Your assignment:
Among the lines of the records, please find those that contain the word "gave" and copy them.

Records for processing:
********

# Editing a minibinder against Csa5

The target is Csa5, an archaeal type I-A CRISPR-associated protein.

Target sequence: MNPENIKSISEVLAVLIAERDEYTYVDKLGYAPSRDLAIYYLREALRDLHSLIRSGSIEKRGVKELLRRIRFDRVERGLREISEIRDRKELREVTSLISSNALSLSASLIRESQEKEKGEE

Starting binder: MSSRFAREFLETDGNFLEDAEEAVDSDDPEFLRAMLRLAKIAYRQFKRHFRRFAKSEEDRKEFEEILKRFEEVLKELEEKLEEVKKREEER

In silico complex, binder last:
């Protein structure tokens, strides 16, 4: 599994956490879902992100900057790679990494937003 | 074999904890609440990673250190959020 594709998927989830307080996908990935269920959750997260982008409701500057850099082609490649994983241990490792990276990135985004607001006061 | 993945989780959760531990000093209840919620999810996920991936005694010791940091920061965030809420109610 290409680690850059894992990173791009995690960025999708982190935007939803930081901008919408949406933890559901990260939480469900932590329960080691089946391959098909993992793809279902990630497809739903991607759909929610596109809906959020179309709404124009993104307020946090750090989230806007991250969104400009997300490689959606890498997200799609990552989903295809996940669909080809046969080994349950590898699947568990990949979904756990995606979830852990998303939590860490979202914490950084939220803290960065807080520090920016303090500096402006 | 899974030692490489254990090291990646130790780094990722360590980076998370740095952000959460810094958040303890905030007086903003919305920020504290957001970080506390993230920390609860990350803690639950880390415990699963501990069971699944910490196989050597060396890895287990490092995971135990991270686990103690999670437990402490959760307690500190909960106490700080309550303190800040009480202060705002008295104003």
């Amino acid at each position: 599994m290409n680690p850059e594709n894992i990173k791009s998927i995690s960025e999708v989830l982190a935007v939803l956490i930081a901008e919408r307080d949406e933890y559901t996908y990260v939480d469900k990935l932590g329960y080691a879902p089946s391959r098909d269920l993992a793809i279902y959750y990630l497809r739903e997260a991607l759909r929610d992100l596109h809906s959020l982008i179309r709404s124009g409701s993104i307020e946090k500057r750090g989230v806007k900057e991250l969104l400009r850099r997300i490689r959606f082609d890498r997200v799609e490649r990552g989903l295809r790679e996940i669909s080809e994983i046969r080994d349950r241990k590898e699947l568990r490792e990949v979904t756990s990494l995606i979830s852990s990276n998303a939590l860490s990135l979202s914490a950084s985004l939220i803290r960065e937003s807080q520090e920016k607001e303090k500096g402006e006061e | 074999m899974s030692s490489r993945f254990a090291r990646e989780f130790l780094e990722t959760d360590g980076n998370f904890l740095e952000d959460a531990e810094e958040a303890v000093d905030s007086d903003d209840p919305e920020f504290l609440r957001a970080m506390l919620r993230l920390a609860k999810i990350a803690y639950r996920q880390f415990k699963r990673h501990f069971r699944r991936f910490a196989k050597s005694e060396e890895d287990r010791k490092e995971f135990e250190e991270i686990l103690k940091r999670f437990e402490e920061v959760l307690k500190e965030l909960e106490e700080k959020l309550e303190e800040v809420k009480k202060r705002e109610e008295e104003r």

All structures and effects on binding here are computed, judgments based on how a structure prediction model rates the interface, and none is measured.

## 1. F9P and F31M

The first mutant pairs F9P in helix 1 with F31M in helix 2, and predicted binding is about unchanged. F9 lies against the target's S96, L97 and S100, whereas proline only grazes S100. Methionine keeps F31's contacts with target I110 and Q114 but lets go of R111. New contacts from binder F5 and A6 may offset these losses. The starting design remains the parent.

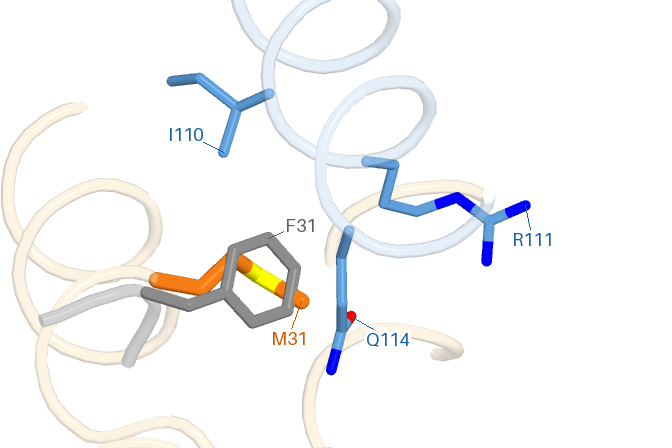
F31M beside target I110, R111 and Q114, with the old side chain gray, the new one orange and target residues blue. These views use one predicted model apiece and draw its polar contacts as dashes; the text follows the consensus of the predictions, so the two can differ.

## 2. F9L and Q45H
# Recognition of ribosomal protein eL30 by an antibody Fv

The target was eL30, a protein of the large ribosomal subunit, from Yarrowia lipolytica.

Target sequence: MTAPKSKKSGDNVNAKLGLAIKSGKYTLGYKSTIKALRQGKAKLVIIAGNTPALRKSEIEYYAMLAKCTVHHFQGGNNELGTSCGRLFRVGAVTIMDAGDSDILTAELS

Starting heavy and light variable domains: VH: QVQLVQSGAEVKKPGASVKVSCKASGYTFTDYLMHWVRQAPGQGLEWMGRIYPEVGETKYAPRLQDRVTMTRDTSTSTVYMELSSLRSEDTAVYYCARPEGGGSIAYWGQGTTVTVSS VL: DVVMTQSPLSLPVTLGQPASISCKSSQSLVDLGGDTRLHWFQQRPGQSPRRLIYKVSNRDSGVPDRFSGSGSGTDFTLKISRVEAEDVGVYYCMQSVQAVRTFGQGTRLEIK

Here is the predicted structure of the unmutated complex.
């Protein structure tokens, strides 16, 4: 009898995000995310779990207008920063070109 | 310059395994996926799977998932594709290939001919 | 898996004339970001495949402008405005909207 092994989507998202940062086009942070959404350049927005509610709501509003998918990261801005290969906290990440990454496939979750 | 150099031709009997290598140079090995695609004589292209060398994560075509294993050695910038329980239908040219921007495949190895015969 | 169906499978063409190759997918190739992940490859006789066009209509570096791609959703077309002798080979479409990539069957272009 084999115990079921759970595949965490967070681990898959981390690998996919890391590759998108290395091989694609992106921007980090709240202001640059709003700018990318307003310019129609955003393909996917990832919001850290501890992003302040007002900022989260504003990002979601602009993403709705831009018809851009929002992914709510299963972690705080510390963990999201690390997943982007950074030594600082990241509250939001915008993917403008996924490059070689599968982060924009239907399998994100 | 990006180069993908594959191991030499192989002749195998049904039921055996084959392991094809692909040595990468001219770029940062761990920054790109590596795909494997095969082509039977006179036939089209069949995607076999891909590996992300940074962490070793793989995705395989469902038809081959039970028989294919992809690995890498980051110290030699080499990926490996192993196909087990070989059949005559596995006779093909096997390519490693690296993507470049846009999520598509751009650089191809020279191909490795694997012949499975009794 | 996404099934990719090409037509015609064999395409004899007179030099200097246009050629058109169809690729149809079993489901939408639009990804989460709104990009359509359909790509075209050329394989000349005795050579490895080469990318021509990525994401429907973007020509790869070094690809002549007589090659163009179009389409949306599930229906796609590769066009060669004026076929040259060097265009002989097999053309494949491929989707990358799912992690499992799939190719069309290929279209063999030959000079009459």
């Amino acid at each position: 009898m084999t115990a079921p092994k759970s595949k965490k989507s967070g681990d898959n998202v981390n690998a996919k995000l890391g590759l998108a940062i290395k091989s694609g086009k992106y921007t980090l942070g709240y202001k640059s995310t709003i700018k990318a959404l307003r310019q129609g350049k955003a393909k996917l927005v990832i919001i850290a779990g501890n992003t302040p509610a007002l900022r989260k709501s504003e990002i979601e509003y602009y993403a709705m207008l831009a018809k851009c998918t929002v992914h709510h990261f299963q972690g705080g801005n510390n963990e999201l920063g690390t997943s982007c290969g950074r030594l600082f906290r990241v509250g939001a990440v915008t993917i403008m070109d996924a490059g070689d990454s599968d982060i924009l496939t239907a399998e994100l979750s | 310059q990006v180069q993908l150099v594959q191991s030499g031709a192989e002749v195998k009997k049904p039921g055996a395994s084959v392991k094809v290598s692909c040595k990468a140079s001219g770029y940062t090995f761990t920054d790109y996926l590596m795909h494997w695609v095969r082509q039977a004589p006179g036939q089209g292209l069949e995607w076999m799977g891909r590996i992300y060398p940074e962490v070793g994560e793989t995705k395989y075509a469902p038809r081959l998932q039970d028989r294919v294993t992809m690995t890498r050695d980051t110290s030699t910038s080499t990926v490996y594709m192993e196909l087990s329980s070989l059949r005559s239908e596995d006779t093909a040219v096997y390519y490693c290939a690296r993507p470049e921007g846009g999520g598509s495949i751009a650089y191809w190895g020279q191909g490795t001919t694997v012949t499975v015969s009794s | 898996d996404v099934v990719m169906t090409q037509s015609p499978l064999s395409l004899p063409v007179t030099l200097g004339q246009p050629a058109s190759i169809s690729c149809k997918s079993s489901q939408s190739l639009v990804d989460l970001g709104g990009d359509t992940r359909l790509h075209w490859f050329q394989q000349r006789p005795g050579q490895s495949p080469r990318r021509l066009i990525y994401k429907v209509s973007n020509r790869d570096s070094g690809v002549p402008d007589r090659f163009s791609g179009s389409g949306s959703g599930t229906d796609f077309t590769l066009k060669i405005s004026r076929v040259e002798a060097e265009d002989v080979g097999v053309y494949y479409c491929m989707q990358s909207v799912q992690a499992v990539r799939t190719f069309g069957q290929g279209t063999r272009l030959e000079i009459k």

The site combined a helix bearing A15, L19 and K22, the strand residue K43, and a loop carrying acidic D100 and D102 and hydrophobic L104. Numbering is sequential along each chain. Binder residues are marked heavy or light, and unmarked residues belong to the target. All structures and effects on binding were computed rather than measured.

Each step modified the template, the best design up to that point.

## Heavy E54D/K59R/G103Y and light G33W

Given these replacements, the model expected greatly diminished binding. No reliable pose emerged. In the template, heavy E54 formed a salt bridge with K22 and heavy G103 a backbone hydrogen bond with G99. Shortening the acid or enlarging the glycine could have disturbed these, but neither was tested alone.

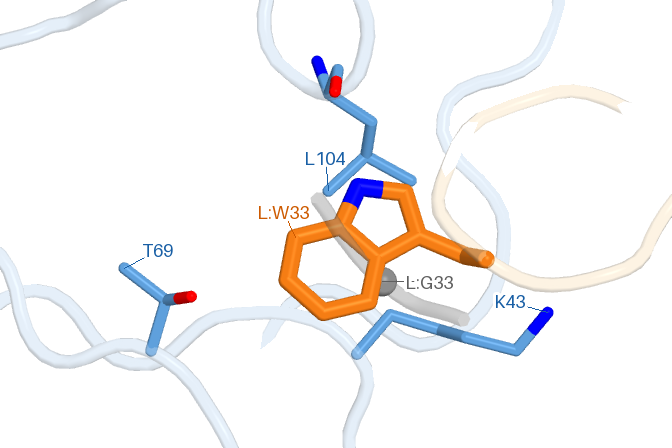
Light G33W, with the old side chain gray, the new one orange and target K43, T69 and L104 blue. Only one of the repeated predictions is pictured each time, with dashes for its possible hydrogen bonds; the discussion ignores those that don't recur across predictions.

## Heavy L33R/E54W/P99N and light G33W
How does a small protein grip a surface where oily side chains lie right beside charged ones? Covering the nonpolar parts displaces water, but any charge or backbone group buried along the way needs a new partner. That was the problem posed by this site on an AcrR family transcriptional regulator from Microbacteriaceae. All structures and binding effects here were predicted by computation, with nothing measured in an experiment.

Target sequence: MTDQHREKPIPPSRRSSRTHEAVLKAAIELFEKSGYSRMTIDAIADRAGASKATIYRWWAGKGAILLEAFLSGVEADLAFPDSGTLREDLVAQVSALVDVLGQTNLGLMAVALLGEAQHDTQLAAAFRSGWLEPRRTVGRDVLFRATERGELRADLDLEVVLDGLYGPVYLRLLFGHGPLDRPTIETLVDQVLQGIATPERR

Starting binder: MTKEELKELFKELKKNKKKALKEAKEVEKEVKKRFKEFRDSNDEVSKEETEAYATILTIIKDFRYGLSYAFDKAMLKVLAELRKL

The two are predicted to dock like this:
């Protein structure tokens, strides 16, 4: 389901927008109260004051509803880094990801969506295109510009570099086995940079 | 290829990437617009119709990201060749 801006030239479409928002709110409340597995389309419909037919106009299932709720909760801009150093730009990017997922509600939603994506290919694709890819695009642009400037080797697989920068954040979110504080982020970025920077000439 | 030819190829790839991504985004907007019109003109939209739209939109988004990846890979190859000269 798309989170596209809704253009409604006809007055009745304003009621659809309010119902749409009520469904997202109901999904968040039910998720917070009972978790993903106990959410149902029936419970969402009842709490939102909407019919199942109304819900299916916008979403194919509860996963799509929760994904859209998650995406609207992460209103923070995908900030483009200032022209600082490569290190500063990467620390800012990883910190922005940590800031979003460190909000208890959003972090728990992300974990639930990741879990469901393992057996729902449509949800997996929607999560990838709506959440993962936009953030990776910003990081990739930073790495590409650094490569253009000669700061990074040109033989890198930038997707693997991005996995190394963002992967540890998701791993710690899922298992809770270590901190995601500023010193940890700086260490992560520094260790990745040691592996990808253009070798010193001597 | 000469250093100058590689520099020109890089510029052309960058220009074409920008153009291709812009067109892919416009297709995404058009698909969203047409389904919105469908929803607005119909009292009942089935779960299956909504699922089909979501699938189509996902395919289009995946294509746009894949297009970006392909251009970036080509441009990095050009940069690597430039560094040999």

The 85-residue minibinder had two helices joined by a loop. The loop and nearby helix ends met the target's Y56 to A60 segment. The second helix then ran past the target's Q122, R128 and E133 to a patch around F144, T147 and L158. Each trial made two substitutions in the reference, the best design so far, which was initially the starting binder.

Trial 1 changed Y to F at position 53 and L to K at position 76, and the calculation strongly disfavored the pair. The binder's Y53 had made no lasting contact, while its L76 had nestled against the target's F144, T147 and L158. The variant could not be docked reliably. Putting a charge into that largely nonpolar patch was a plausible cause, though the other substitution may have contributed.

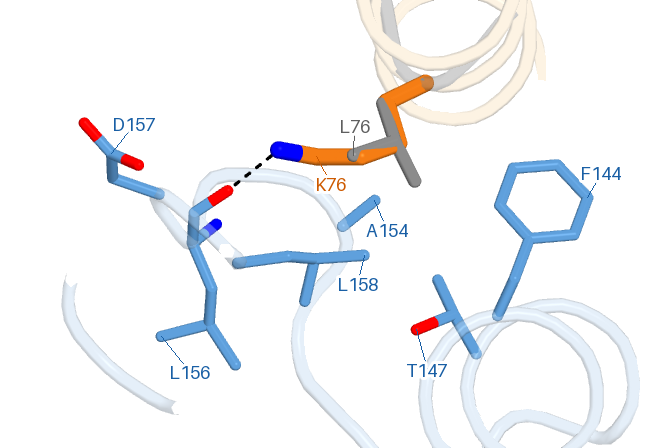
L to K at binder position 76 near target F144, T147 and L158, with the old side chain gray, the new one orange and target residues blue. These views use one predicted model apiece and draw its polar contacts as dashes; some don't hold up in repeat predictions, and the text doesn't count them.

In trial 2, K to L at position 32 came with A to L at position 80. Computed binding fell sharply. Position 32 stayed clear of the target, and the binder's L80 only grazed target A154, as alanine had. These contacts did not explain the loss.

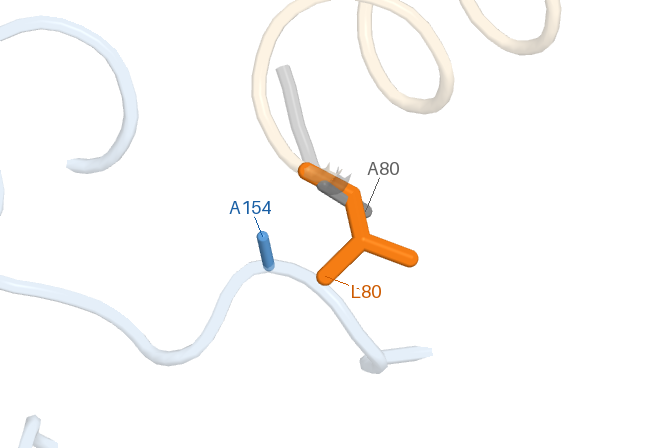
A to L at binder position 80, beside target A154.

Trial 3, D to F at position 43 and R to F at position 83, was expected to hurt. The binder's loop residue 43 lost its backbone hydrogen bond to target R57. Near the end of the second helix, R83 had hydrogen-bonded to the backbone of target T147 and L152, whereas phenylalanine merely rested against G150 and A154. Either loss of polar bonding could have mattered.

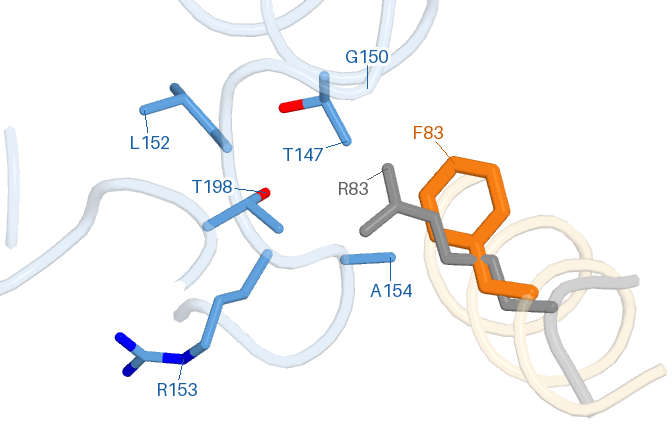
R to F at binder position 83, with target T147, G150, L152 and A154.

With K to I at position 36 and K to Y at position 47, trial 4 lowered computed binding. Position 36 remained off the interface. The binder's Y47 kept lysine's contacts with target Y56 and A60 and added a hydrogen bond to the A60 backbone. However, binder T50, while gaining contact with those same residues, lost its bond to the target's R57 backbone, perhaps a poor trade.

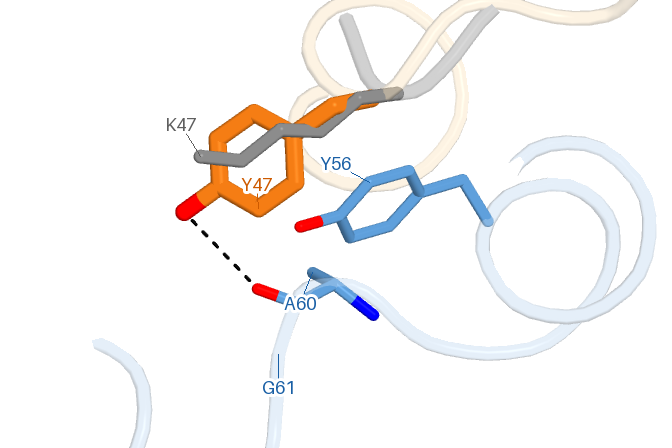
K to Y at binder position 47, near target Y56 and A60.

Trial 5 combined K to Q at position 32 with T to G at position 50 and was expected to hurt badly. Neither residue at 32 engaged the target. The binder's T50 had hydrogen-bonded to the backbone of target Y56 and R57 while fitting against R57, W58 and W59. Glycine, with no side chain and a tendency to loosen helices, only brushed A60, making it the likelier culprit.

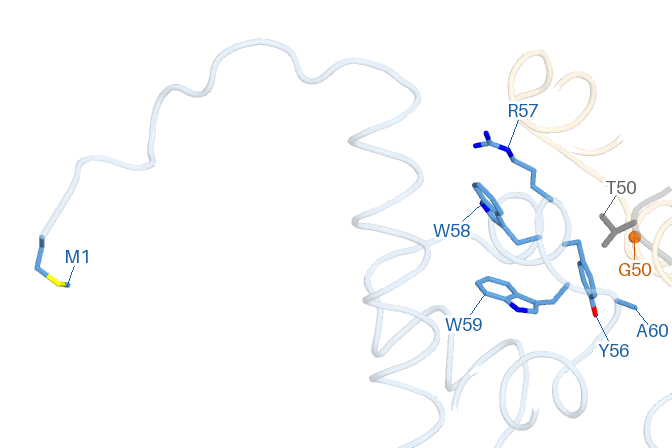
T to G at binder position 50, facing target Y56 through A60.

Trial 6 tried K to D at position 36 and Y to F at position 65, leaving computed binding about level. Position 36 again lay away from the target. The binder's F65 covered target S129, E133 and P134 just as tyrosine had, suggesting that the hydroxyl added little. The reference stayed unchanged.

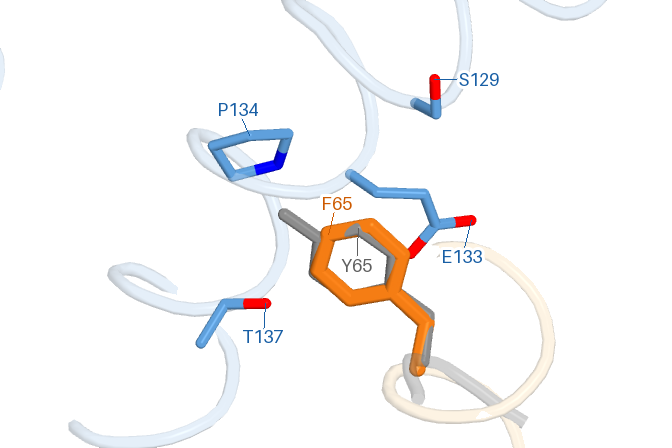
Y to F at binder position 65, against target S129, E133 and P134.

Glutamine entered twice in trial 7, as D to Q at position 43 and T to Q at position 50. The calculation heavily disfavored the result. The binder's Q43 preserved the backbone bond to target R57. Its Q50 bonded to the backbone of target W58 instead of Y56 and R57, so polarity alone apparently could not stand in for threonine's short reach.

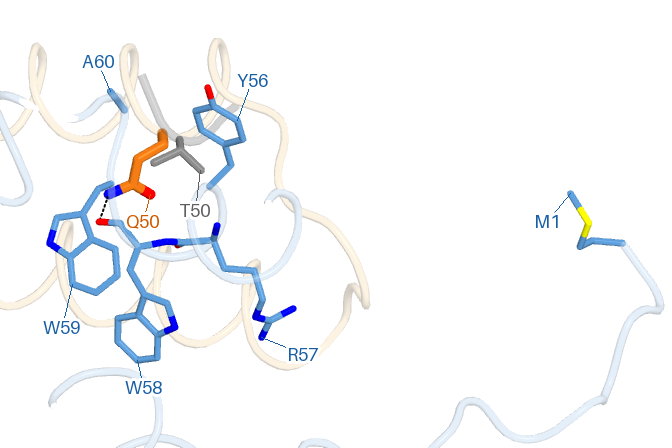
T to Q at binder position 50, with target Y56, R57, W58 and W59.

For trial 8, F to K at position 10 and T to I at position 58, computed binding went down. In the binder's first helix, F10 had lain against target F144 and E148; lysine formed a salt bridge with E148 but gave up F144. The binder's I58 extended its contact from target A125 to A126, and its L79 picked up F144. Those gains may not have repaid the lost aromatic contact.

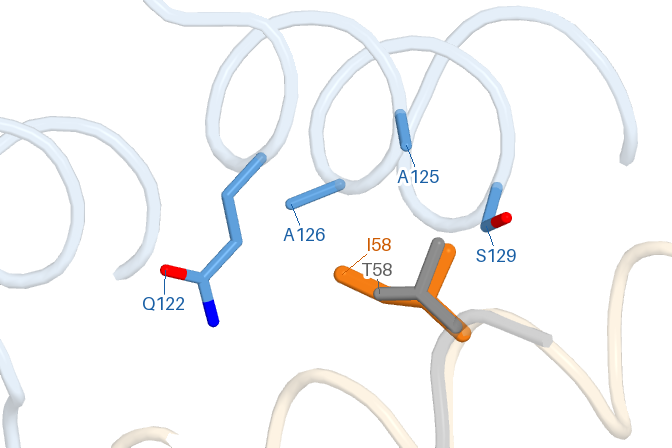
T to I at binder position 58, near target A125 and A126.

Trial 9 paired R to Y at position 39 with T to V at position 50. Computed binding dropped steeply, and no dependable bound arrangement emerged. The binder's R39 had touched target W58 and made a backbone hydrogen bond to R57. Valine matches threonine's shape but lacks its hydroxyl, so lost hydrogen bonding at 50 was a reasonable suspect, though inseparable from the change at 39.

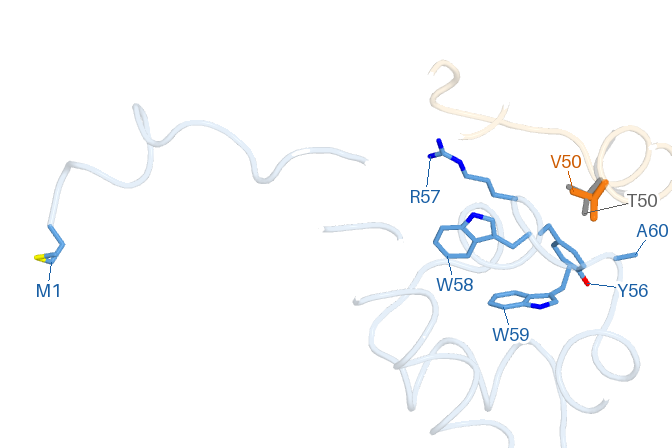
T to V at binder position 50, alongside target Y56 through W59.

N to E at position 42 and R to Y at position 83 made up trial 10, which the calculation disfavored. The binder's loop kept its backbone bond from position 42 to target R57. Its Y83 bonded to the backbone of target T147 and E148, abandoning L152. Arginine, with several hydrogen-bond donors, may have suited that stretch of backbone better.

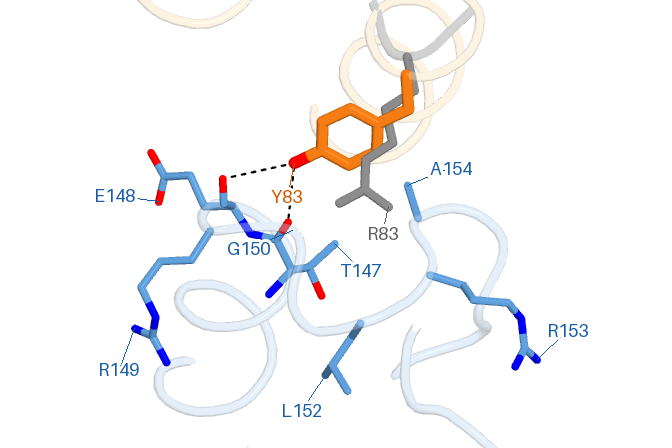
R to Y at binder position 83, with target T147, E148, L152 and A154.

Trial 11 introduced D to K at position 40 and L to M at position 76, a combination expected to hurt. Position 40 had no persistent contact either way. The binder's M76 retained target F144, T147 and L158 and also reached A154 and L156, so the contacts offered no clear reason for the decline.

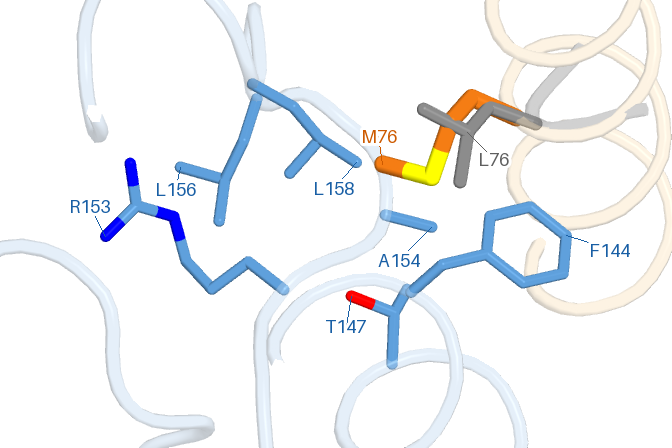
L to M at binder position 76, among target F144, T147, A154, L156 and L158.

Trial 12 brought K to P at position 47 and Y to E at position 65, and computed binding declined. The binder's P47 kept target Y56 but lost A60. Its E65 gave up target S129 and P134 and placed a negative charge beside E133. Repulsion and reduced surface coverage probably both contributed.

********

Result of this exercise:
For trial 8, F to K at position 10 and T to I at position 58, computed binding went down. In the binder's first helix, F10 had lain against target F144 and E148; lysine formed a salt bridge with E148 but gave up F144. The binder's I58 extended its contact from target A125 to A126, and its L79 picked up F144. Those gains may not have repaid the lost aromatic contact.
Trial 12 brought K to P at position 47 and Y to E at position 65, and computed binding declined. The binder's P47 kept target Y56 but lost A60. Its E65 gave up target S129 and P134 and placed a negative charge beside E133. Repulsion and reduced surface coverage probably both contributed.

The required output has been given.